The Australian Capital Territory (ACT) will be implementing a whole-of-government licensing deal with Oracle, for an upfront investment of AU$3.7 million.

As detailed in the territory's 2019-20 Budget, the government is hoping to improve its overall digital capability and service delivery by centralising technology licensing governance and "developing a strategy for key digital functionality to be managed through cloud-based services".

Expecting the total spend over four years to be just over AU$7.1 million, the Oracle investment will be partially offset by licence fees currently paid by the government.

SEE ALSO: Oracle may face challenges migrating customers to cloud, says survey

The Budget documents detail AU$222 million over four years invested into the government's digital capabilities. The big ticket item is a new digital health record for the ACT.

AU$70.3 million in capital will go towards the program over four years.
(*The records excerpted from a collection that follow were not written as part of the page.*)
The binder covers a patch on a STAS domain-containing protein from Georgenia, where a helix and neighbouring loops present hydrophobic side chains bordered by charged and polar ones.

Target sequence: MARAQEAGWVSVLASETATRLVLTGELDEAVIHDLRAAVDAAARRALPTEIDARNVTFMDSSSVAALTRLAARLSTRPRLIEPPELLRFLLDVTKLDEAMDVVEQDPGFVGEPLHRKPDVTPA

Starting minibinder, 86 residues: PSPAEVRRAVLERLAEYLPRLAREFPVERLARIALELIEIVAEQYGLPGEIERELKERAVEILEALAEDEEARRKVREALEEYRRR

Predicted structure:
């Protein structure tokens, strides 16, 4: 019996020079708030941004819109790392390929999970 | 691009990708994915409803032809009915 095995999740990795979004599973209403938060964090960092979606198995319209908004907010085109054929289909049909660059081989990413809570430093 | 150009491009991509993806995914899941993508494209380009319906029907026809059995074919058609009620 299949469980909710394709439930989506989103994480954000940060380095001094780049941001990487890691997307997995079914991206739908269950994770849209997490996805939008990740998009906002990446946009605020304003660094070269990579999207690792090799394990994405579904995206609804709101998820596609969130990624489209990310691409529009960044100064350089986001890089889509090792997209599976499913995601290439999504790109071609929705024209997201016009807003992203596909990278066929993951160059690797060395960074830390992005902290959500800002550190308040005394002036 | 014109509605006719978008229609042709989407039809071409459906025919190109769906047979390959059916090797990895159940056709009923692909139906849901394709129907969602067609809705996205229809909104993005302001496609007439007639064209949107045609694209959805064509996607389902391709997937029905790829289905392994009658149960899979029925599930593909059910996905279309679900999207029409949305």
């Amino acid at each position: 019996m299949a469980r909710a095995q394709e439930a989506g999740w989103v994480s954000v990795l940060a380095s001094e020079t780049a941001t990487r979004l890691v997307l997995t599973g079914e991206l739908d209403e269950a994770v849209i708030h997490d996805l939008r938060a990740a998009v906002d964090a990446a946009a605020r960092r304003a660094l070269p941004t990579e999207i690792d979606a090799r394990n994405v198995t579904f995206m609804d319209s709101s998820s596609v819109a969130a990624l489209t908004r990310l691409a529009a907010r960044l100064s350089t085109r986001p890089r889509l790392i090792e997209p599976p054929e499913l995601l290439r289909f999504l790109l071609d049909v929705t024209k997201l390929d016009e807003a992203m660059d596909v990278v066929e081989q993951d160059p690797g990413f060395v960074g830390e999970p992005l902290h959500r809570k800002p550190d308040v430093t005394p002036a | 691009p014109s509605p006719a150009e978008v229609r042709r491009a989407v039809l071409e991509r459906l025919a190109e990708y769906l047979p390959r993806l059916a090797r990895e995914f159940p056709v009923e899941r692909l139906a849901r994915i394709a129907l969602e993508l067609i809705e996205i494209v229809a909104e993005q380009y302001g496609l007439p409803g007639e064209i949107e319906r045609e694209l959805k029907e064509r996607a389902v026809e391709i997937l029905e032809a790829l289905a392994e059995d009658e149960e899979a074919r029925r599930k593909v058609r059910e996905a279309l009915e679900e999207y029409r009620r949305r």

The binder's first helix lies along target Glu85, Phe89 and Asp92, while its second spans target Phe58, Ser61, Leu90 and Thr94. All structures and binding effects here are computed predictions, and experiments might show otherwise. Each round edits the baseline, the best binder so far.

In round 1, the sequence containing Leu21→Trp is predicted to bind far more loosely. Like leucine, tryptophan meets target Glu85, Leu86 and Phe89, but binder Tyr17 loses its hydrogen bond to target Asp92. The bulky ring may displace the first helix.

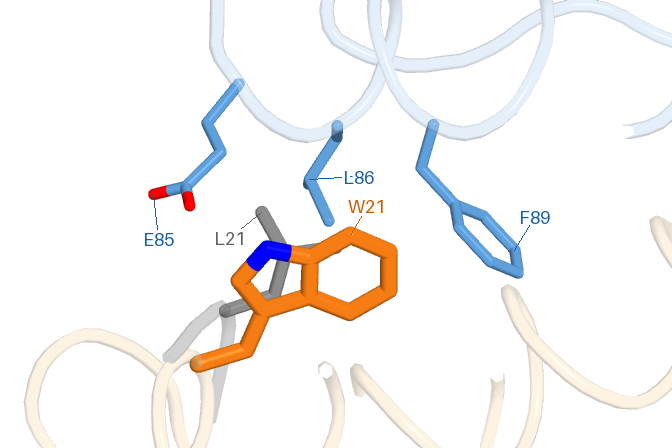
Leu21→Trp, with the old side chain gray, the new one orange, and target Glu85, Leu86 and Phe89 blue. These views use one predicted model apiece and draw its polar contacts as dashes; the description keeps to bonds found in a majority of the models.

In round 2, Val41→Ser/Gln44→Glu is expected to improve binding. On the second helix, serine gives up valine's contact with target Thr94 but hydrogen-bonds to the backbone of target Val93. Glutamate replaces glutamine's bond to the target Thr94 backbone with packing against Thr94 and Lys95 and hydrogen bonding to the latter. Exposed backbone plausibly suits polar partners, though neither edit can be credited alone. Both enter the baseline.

It will see the territory procure and implement the digital health record for government-funded public health services and is expected to provide a single point of reference for patient clinical records. The territory has touted this as "supporting more consistent care and effective case management by replacing current electronic and paper-based systems".
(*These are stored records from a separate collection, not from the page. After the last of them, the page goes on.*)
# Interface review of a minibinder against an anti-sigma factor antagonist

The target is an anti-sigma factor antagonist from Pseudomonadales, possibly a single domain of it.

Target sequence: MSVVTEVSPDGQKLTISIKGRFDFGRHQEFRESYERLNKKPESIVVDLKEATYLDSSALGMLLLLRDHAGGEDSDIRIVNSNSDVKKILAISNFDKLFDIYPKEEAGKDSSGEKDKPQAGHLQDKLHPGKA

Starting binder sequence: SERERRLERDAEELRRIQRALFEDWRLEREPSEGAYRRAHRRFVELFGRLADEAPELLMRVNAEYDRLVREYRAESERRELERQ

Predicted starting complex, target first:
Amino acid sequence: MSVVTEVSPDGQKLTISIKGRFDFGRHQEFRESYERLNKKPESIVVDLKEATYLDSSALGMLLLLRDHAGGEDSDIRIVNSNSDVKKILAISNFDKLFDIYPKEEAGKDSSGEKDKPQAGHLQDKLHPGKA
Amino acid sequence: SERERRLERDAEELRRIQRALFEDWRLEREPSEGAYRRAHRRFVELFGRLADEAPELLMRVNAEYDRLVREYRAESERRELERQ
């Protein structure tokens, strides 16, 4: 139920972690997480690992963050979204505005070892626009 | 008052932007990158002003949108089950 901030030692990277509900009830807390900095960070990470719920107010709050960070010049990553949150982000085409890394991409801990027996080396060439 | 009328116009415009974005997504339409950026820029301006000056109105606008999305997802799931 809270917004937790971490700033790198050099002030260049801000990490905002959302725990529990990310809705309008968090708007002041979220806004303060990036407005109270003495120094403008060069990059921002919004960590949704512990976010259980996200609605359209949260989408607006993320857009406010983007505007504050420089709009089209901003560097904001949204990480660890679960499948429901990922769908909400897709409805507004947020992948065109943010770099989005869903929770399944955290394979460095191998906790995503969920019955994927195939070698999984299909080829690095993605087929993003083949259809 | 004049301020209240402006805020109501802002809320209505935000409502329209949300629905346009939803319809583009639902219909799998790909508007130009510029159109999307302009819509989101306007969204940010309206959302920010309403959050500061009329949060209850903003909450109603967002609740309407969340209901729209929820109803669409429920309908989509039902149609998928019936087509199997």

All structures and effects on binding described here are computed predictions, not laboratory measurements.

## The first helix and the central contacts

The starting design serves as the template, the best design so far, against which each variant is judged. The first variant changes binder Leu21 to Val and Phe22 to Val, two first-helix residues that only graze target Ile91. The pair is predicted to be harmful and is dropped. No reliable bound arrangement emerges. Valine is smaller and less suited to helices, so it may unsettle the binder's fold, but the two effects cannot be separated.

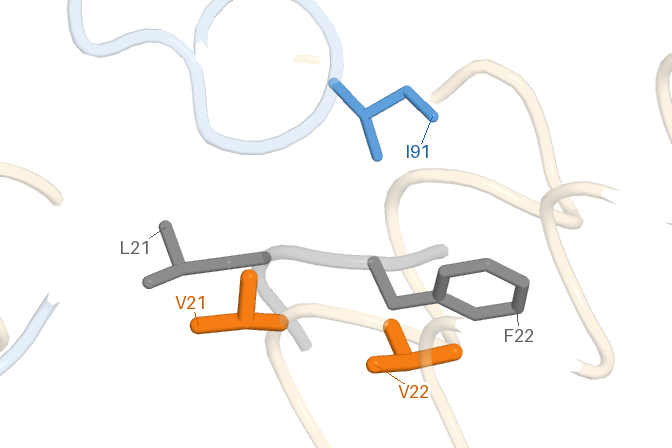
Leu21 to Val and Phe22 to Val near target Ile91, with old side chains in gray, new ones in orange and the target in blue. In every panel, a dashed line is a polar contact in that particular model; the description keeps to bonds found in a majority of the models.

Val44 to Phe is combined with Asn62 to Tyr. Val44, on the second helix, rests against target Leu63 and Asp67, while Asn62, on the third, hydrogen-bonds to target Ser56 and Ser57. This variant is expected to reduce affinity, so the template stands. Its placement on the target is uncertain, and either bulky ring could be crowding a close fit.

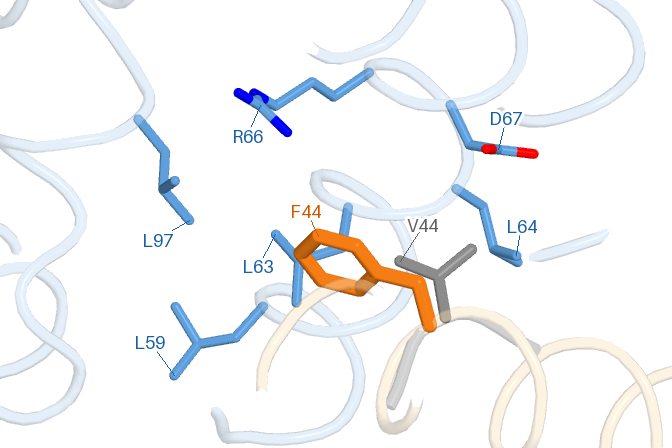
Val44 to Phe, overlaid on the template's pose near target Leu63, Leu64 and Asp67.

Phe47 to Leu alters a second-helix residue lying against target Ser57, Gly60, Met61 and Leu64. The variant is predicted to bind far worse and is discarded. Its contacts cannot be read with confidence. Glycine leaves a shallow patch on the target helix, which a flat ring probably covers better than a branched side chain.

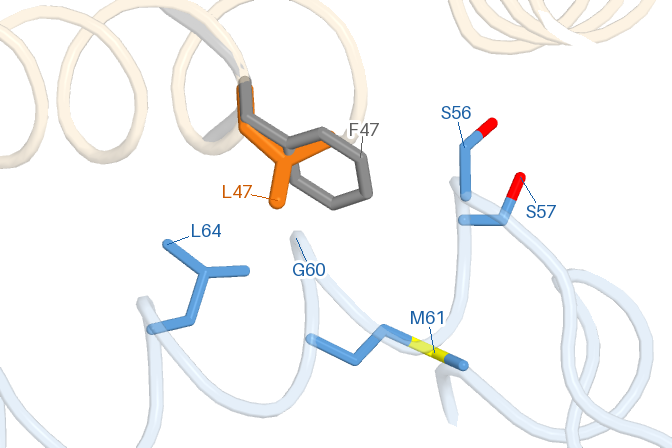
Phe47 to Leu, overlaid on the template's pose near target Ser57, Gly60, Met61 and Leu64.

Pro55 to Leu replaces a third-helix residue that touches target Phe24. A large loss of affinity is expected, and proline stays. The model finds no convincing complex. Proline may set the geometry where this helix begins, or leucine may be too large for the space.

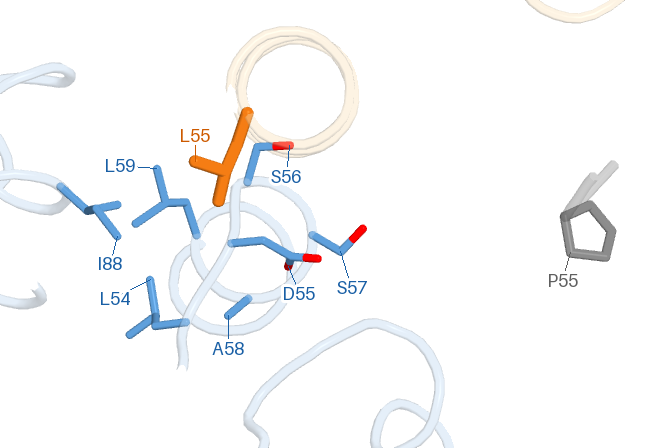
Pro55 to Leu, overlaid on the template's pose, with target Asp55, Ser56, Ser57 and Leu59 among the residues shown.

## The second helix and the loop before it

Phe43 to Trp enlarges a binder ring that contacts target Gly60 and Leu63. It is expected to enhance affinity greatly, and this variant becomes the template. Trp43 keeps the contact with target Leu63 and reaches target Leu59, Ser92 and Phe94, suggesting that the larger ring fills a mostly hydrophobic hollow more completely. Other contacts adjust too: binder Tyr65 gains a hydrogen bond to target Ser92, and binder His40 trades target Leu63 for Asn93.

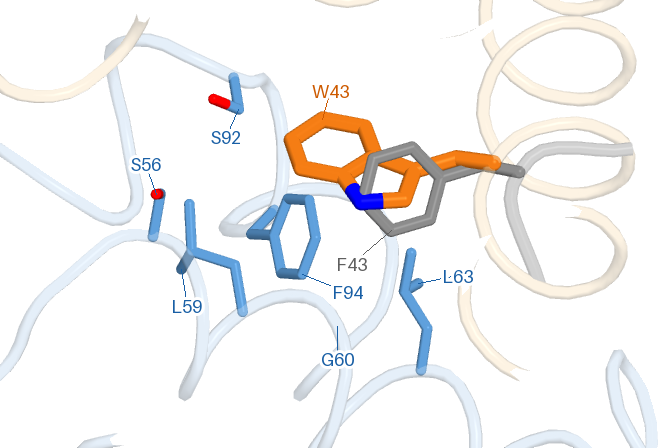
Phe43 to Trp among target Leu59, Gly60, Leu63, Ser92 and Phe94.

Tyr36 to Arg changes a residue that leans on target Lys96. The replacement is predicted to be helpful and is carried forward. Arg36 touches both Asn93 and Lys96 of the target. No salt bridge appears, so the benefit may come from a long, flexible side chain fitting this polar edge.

As the strategy explains, the record will be a "single, comprehensive, contemporary, trusted, real-time person-centred clinical record" that can be accessed by all members of the treating team regardless of physical location.
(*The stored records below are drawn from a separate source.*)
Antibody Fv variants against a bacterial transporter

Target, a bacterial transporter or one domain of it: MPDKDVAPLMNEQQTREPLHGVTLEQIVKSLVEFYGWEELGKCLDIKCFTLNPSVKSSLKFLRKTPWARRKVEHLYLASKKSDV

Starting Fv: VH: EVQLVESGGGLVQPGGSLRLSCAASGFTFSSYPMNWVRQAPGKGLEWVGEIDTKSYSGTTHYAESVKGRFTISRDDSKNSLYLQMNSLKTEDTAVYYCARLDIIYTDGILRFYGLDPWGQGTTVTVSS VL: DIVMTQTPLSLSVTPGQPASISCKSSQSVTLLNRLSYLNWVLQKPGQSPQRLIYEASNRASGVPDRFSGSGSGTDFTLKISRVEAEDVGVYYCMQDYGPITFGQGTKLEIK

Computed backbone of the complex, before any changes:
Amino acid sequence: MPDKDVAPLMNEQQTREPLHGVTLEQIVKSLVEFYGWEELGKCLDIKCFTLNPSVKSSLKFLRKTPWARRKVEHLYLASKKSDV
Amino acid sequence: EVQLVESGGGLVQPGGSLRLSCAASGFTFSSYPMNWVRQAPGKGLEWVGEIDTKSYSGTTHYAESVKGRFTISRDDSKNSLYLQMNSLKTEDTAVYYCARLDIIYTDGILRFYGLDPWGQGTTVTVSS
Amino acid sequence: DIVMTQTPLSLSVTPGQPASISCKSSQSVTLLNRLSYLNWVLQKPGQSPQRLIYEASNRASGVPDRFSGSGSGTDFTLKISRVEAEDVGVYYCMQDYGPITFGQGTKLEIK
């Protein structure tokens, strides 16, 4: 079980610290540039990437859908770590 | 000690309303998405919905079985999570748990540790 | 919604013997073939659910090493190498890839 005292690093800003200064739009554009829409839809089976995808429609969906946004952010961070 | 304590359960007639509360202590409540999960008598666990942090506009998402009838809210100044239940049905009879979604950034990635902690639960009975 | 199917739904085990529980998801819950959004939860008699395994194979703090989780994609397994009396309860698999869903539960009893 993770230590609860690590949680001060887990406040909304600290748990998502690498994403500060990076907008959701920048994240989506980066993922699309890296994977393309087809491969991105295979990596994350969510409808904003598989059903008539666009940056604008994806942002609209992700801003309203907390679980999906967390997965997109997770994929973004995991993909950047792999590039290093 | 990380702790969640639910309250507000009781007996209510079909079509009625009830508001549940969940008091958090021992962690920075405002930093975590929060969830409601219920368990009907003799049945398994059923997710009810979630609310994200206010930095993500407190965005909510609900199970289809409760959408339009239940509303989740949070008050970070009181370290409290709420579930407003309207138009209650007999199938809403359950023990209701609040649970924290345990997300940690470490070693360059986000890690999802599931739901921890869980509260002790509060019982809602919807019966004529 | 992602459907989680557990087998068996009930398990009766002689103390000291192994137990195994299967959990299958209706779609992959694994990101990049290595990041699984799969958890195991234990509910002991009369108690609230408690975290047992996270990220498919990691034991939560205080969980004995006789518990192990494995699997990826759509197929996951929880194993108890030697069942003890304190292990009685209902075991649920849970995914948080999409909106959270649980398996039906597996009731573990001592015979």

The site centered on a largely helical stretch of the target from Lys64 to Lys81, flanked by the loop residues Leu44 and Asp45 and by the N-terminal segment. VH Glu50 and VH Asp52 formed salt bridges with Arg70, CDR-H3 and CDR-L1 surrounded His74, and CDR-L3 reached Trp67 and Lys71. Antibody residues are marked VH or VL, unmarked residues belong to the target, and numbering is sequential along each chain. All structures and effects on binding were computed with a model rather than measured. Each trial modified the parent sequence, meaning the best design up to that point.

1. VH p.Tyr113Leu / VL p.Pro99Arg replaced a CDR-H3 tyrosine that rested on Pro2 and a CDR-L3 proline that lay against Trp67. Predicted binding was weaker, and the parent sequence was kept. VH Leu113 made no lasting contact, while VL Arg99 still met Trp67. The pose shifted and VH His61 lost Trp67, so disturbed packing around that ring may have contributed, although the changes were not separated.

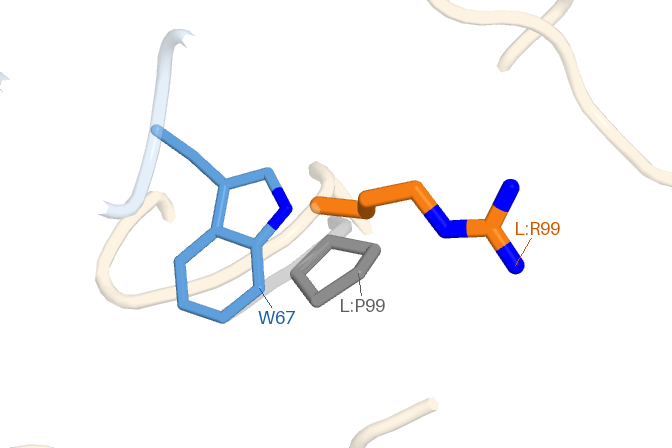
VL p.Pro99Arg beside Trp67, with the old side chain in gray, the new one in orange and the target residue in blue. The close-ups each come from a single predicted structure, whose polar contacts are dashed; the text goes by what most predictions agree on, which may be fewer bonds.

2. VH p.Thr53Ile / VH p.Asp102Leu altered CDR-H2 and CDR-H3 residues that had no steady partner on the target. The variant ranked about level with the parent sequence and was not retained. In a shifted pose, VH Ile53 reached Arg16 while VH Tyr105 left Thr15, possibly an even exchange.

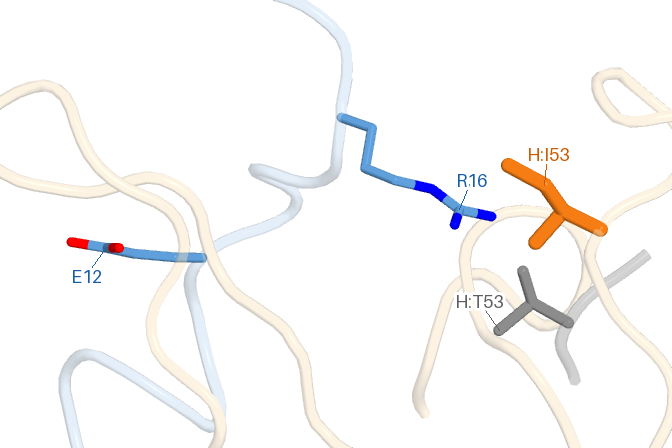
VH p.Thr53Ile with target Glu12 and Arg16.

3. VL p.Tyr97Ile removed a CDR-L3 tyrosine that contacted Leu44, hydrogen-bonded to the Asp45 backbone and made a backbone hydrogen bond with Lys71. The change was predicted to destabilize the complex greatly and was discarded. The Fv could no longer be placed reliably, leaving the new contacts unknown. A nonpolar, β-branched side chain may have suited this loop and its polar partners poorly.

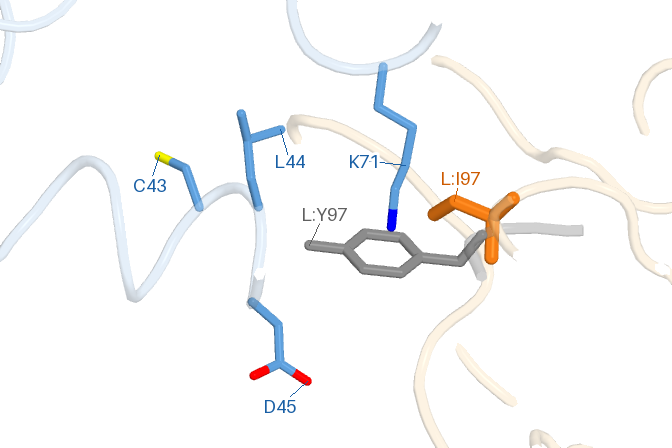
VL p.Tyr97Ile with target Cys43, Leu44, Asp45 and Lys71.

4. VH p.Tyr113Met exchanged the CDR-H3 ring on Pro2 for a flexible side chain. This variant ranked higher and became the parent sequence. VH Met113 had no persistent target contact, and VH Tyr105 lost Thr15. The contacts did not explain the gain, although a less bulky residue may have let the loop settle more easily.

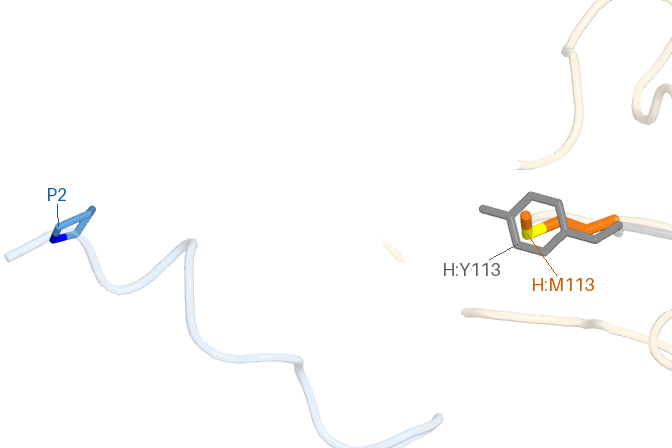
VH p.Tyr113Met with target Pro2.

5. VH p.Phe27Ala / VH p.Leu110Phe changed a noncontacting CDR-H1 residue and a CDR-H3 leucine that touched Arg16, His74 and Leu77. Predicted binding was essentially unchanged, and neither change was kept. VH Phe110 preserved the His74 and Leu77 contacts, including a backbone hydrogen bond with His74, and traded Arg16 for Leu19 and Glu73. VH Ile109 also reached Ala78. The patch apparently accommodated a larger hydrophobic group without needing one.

The ACT said it will focus on interoperability and integration with the national My Health Record system and other national Digital Health services to support the sharing of information with patients and other providers.

SEE ALSO: More than 2.5 million Australians have opted out of My Health Record

The territory hopes to also align its ACT Health Core IT Systems with the Digital Health Strategy, which released last month sets out a handful of priorities and objectives to guide the development of future health services across the public healthcare system.

Still on health, the Drugs and Poisons Information System will also be updated to provide real-time prescription monitoring.

For a total cost just shy of AU$10 million, the government will be making more government services available digitally.

Access Canberra will also receive another AU$2 million as the government aims to "make accessing services more seamless for Canberrans and meet growing demand to do business with government online".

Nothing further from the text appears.